TASK TO COMPLETE - Locate the line bearing "Heavy Arg52His shortens" in the material below, then reproduce it and each following line up to and including the line bearing "Prediction: It exceeds".

RECORDS SHOWN -
╔══
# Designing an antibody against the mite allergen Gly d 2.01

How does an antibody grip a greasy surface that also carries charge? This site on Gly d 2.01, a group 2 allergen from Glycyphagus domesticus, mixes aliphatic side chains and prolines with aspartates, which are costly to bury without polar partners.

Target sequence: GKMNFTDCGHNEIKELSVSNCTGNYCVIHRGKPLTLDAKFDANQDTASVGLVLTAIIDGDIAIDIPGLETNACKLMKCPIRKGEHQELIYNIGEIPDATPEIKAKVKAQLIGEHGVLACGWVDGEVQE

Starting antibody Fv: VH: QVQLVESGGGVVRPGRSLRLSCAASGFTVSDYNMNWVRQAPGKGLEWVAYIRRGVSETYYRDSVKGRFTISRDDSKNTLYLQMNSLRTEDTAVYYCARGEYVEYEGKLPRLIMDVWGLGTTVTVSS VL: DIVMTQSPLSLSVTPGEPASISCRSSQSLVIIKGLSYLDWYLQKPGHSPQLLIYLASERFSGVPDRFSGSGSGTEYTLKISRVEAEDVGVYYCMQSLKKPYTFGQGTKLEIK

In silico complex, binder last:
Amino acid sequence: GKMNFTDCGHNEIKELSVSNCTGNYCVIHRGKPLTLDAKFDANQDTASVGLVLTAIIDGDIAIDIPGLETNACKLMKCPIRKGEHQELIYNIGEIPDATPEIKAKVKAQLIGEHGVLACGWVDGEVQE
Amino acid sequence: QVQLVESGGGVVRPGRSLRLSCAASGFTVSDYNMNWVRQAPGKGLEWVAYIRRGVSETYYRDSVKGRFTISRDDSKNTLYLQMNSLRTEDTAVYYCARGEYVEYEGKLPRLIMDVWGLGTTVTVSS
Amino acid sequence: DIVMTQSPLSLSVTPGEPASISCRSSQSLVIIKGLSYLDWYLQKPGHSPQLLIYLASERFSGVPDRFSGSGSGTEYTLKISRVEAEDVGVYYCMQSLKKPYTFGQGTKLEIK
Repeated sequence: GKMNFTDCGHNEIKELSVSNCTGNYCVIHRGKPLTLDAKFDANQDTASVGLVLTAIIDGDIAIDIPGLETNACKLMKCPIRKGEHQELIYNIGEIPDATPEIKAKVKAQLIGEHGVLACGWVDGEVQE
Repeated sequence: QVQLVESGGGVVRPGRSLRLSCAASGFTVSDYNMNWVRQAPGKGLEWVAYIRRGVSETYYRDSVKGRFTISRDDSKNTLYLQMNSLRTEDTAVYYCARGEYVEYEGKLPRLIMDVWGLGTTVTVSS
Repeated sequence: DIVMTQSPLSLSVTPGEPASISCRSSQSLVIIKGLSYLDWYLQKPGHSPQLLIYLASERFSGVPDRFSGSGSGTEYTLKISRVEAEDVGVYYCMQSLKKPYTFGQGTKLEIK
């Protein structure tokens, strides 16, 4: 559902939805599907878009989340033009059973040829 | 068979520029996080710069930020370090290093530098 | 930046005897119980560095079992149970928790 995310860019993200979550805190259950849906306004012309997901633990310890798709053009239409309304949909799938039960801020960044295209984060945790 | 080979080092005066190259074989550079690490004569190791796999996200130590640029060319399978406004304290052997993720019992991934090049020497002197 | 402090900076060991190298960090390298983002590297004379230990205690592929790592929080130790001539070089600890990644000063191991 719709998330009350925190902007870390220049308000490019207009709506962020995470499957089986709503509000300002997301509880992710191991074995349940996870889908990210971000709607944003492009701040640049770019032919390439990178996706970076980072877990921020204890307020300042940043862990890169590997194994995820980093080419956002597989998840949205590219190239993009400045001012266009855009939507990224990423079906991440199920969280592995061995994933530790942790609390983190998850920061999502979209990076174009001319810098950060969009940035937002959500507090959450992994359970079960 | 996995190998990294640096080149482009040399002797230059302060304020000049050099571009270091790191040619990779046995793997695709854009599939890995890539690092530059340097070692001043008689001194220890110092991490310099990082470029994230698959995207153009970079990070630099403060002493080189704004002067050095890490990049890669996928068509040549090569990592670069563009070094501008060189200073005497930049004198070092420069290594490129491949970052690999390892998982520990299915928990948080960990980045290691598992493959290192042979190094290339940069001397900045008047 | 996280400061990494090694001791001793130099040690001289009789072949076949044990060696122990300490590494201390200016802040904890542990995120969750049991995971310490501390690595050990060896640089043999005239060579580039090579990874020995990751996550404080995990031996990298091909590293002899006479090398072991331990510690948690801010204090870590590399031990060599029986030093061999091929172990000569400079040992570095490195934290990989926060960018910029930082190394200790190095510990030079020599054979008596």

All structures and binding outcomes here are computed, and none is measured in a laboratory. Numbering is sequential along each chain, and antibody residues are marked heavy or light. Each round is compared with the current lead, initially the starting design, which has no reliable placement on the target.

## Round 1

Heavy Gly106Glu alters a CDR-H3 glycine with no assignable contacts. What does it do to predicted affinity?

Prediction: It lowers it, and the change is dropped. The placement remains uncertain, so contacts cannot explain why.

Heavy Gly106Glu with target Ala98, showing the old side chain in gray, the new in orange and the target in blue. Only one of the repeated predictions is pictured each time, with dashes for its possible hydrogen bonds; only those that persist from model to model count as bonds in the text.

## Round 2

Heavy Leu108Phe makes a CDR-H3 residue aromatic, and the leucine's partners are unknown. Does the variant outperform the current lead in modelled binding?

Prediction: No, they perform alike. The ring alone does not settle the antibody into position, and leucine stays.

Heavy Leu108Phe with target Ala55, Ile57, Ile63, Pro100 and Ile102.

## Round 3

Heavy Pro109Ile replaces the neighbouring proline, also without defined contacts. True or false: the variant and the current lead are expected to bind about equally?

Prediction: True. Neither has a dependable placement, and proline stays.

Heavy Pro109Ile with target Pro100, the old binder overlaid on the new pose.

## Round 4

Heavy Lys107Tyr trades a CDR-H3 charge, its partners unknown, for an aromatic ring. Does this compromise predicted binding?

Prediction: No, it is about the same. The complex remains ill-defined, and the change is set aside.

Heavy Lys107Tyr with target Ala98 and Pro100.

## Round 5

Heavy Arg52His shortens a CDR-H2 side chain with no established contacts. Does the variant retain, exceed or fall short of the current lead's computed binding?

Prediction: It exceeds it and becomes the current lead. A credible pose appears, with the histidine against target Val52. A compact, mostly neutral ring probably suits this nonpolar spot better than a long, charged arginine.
╚══
╔══
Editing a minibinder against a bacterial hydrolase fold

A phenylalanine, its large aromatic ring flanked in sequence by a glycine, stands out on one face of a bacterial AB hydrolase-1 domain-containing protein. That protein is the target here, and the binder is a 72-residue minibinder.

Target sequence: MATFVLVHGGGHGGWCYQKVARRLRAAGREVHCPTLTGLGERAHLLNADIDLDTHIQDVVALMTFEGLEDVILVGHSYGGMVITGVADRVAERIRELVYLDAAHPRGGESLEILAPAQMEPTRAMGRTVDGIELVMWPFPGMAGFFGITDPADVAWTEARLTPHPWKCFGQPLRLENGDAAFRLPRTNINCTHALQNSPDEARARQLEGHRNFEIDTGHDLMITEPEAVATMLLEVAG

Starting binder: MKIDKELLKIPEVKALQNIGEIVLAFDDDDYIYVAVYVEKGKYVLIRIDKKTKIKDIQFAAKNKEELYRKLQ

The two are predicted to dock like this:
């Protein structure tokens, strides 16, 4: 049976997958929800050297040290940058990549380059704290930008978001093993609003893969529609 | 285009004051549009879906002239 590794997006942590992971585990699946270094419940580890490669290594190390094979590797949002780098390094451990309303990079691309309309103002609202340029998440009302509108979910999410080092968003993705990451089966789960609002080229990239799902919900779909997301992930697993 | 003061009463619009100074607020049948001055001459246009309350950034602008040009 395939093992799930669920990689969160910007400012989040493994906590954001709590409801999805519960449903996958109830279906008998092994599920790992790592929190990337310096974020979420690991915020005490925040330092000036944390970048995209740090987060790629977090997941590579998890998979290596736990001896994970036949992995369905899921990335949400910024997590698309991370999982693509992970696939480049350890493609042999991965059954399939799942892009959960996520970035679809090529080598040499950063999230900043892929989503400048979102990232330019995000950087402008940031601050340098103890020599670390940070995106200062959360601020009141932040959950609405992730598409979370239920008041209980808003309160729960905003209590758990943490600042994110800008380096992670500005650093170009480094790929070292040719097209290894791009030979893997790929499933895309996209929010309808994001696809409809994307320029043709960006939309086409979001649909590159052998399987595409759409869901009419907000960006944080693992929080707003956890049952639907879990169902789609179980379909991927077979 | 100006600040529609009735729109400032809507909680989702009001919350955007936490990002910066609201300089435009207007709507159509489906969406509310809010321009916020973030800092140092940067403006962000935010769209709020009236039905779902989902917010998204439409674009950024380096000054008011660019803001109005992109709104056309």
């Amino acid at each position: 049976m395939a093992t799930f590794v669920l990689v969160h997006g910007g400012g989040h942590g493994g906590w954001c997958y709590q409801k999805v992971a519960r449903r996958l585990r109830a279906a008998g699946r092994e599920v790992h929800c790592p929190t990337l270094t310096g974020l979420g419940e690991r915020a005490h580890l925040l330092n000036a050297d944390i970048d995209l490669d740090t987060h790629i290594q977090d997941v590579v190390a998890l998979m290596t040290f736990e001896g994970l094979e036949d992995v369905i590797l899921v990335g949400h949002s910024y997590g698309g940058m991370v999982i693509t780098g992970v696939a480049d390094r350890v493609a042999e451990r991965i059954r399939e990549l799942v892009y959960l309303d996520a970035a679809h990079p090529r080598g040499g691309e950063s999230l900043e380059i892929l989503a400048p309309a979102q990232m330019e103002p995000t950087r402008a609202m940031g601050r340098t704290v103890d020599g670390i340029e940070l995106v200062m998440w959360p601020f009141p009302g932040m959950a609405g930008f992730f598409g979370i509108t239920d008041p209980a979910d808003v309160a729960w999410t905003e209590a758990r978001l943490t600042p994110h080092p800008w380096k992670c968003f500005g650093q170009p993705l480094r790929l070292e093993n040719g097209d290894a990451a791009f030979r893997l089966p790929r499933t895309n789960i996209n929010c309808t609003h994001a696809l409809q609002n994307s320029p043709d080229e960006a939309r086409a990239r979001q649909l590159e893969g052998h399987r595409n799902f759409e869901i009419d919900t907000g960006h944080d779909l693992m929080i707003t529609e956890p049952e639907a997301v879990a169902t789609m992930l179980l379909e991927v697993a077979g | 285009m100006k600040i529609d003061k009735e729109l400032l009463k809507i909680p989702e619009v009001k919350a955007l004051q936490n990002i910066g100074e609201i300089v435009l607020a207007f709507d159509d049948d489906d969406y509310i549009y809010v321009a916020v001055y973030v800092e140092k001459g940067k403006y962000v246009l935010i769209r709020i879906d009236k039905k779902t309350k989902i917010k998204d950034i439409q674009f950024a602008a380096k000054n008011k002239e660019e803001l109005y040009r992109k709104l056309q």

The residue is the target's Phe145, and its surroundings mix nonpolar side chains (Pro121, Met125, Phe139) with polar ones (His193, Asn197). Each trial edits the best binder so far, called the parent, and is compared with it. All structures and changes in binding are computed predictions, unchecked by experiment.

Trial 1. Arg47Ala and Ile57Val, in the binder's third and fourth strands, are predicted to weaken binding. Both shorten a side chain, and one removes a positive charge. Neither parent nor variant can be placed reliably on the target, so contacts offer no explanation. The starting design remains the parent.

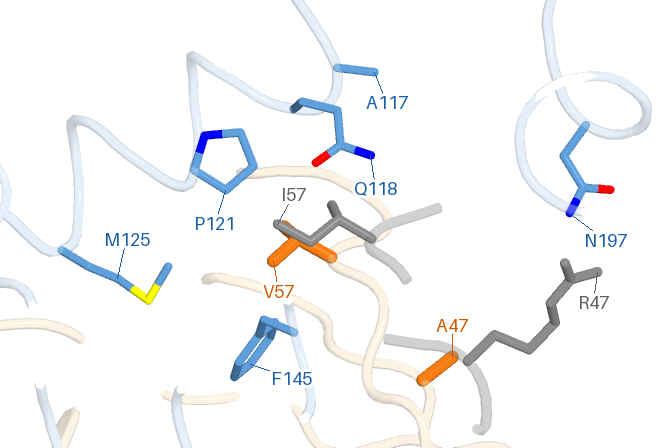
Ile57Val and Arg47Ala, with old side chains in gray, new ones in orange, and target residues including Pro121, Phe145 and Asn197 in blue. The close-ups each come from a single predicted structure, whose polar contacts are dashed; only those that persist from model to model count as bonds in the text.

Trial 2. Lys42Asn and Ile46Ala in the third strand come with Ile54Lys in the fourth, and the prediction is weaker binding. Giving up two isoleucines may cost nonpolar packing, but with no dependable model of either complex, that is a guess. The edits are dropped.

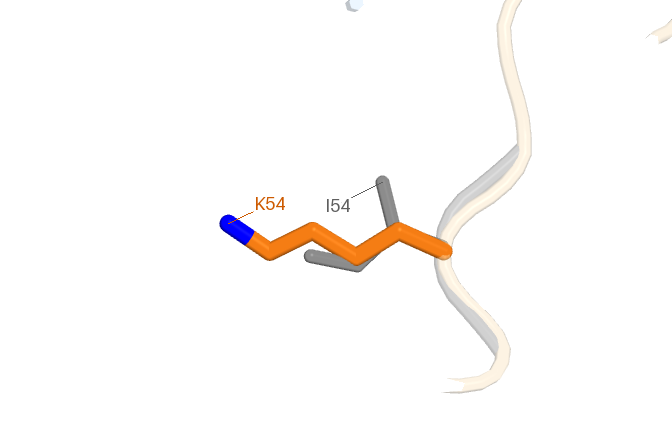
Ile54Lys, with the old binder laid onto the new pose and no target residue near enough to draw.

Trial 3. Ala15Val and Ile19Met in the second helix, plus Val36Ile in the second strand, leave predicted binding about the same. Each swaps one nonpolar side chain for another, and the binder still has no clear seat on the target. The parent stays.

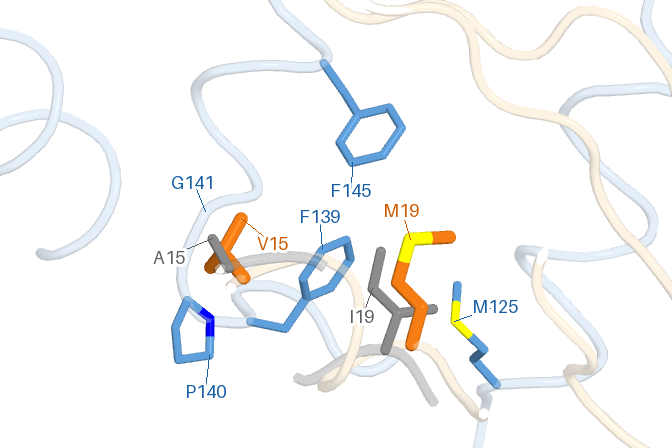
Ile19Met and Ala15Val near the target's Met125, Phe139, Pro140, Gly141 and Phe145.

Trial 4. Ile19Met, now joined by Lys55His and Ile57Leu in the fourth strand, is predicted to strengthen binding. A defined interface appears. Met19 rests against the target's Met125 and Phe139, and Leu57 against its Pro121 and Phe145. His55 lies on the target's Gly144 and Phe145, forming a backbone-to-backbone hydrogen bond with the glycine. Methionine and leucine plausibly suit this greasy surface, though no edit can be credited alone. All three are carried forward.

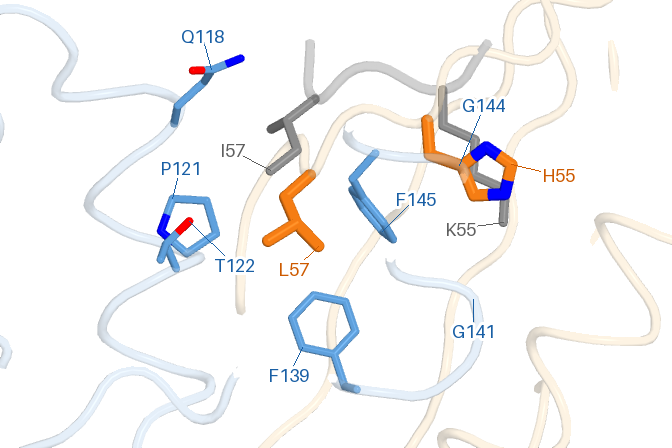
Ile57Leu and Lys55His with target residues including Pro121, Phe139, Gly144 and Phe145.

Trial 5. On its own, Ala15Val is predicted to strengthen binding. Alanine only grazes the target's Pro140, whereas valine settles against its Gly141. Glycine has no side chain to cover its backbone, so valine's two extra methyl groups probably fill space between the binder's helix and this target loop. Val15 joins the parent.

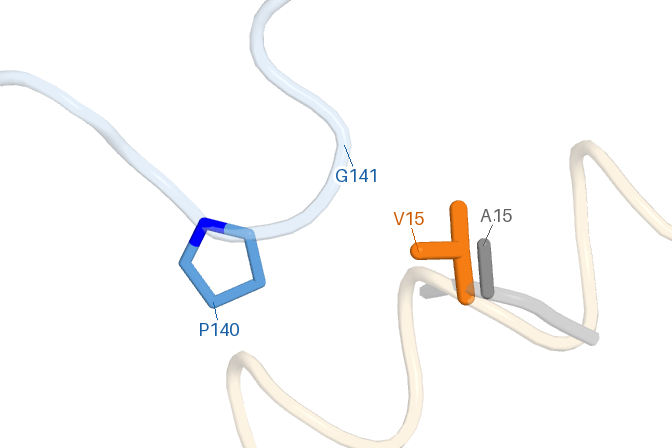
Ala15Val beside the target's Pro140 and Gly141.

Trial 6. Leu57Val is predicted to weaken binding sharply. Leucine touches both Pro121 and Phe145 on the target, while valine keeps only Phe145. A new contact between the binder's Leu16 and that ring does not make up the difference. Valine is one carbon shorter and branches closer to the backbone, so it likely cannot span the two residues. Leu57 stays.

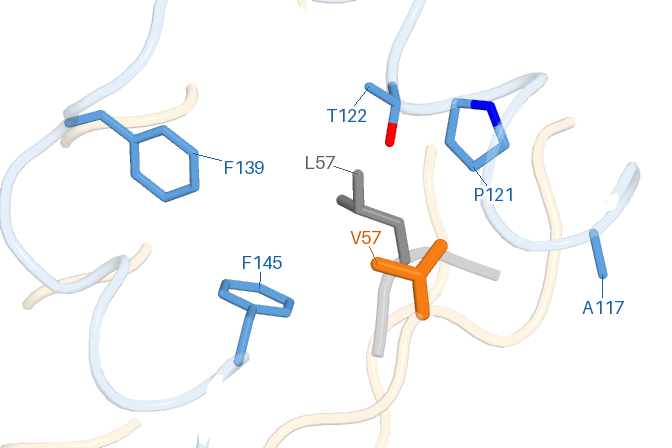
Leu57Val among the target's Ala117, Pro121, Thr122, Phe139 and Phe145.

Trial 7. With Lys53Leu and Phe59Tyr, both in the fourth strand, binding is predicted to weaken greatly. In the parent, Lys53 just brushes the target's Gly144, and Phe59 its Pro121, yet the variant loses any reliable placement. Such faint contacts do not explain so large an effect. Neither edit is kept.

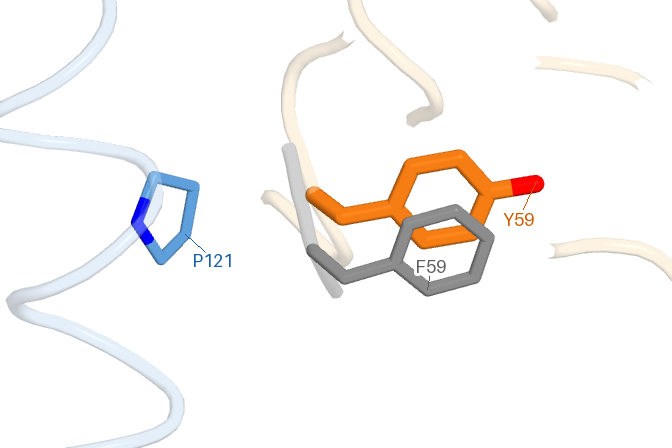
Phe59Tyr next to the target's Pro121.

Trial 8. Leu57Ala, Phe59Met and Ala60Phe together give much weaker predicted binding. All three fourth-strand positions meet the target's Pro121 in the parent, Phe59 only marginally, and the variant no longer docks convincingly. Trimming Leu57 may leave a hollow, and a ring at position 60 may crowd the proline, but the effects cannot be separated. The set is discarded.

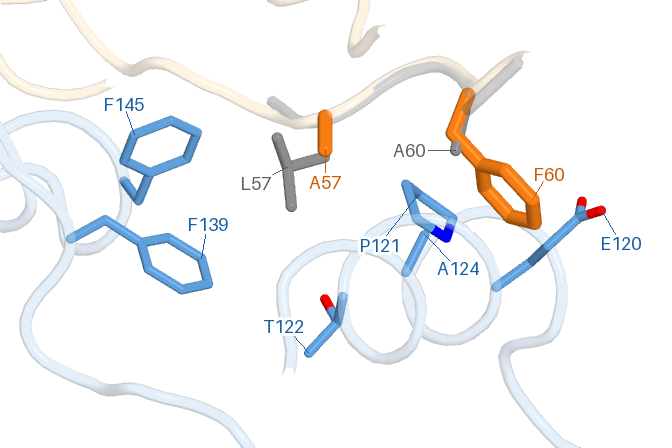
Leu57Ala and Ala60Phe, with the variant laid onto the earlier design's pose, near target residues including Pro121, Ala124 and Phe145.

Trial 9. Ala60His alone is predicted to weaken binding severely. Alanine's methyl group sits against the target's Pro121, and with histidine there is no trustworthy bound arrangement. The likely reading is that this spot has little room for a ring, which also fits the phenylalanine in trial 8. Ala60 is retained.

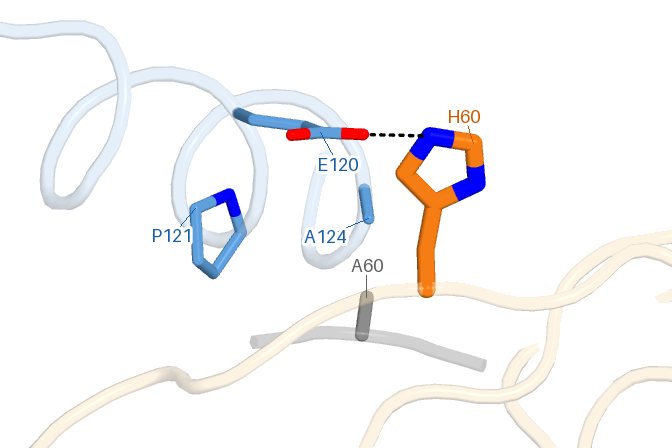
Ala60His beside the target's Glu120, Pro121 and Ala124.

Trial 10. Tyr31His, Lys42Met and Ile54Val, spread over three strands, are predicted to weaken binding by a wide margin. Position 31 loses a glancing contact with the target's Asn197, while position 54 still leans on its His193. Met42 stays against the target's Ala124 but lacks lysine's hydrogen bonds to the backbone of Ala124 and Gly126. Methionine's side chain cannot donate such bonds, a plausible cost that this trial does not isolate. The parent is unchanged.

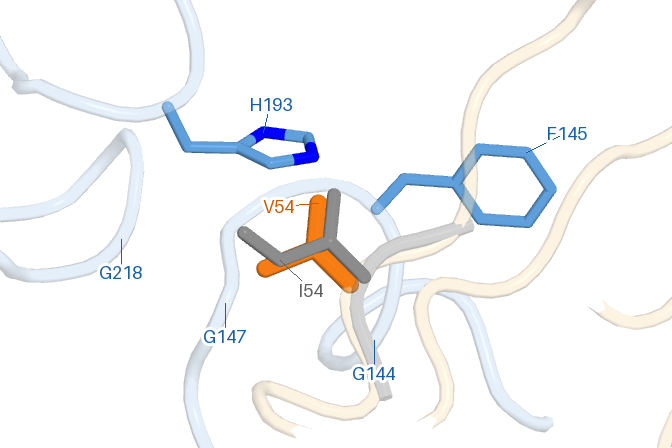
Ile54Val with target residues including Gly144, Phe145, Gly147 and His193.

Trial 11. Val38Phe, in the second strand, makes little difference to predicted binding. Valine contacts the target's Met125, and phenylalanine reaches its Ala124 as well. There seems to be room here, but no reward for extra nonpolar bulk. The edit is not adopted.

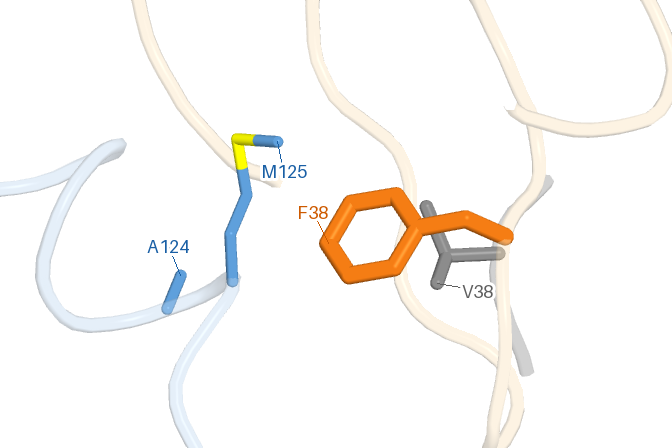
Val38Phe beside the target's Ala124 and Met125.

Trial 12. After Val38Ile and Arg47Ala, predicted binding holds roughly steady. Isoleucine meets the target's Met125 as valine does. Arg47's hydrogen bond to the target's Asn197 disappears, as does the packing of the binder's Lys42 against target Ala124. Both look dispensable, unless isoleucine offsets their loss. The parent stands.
╚══
EXPECTED OUTPUT -
Heavy Arg52His shortens a CDR-H2 side chain with no established contacts. Does the variant retain, exceed or fall short of the current lead's computed binding?

Prediction: It exceeds it and becomes the current lead. A credible pose appears, with the histidine against target Val52. A compact, mostly neutral ring probably suits this nonpolar spot better than a long, charged arginine.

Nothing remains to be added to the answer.